Flagship Program · ACCESS

Inclusion as infrastructure,
not as charity.

AID 012970/01/8 — a 24-month program improving socio-healthcare services for children and youth with neuropsychomotor disabilities across six Jordanian governorates. Coordinated by ProSud; co-funded by the Italian Cooperation (AICS).

Duration
Jan 2025 — Jan 2027
Coverage
6 governorates
Beneficiaries
250 children · 250 families
Lead partner
ProSud · with AICS & RIIFS
Overview

A two-year framework, six governorates.

ACCESS equips six first-aid centres across Jordan with neuropsychomotor rehabilitation (NPR) equipment, trains healthcare staff on disability-inclusive care through a Training-of-Trainers model, and supports children and youth (0–17) and their families through coordinated rehabilitation programmes. It is the Order of Malta Jordan's flagship engagement through January 2027.

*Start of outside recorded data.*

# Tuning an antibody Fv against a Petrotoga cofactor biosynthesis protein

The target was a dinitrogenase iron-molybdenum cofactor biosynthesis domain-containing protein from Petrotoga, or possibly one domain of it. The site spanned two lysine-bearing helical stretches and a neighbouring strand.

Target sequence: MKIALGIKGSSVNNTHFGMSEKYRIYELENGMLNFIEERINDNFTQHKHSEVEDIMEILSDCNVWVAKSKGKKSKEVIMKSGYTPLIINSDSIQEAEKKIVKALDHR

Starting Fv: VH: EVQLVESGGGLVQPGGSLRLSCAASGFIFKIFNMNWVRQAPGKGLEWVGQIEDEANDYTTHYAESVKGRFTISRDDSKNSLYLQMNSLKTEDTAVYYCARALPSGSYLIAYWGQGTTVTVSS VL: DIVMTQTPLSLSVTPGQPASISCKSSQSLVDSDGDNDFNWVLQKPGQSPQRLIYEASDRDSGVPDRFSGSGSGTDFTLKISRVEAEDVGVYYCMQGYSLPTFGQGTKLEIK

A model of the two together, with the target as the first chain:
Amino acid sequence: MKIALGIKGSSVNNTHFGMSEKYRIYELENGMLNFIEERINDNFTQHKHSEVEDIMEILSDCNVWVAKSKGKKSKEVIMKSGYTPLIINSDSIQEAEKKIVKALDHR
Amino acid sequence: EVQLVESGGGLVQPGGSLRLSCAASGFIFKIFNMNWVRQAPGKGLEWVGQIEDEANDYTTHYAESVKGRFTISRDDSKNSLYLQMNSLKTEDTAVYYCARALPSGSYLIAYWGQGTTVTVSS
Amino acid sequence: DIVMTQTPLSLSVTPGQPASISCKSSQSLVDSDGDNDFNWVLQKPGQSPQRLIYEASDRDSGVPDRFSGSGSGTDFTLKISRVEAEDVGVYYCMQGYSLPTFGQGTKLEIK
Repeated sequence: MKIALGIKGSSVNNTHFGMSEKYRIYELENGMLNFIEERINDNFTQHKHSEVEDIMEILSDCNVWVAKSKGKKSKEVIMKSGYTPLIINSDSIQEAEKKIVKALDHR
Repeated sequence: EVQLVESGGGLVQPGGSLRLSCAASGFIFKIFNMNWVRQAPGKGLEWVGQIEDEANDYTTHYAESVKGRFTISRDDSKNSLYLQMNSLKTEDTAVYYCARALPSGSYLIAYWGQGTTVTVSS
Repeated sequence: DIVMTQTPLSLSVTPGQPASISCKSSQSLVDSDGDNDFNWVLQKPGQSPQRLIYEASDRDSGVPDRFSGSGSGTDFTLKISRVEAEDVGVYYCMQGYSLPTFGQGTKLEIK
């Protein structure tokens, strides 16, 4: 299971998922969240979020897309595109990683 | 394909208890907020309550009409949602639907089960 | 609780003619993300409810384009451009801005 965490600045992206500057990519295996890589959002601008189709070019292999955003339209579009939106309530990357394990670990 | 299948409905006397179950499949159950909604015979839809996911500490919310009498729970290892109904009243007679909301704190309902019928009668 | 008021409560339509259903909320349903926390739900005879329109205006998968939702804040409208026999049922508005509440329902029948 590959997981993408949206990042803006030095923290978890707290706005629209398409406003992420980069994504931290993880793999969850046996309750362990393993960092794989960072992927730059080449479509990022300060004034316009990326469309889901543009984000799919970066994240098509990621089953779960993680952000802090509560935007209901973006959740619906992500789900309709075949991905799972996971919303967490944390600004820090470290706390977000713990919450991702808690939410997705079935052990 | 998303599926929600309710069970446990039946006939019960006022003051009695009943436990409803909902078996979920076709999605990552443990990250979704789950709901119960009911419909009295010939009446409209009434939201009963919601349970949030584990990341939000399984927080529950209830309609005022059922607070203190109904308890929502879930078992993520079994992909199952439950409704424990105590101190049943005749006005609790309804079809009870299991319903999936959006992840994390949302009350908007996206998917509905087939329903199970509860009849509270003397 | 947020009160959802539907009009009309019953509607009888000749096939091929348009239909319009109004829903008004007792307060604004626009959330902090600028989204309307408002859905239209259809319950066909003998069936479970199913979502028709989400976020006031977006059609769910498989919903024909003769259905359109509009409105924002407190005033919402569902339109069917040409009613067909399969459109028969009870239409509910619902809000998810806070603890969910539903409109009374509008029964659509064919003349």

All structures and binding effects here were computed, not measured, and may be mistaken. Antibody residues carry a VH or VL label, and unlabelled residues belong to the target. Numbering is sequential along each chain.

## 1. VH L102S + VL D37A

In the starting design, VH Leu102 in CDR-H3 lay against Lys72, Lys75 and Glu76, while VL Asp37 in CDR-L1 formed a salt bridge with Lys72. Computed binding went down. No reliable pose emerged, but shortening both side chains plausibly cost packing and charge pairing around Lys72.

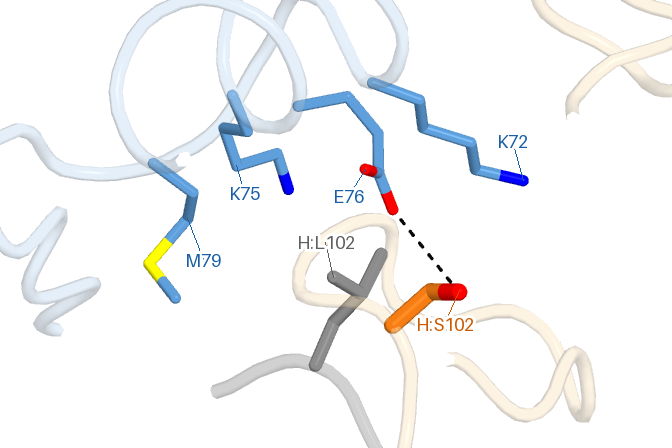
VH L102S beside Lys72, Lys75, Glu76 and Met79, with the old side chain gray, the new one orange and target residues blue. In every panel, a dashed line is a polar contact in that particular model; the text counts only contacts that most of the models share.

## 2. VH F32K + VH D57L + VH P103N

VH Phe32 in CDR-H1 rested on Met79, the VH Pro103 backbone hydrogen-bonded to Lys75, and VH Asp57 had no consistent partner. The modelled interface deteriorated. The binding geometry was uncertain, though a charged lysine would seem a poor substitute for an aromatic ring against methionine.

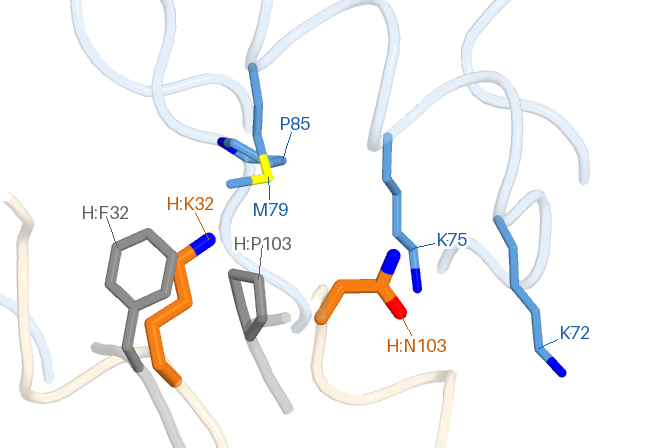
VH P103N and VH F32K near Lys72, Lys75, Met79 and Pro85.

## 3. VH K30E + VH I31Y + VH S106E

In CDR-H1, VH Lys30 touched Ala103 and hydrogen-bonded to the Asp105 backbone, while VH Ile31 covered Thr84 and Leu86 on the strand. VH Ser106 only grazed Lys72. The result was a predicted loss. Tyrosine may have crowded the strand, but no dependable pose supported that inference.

The programme is led by Progetto Sud (ProSud) as the applicant entity, with Order of Malta Jordan NGO and the Royal Institute for Inter-Faith Studies (RIIFS) as project partners. Local implementation runs through OLOPC (Our Lady of Peace Center, five centres) and JOHUD (Jordanian Hashemite Fund for Human Development, Mutah centre), with the Italian Hospital of Karak as clinical reference. Co-funded by the Italian Agency for Development Cooperation (AICS).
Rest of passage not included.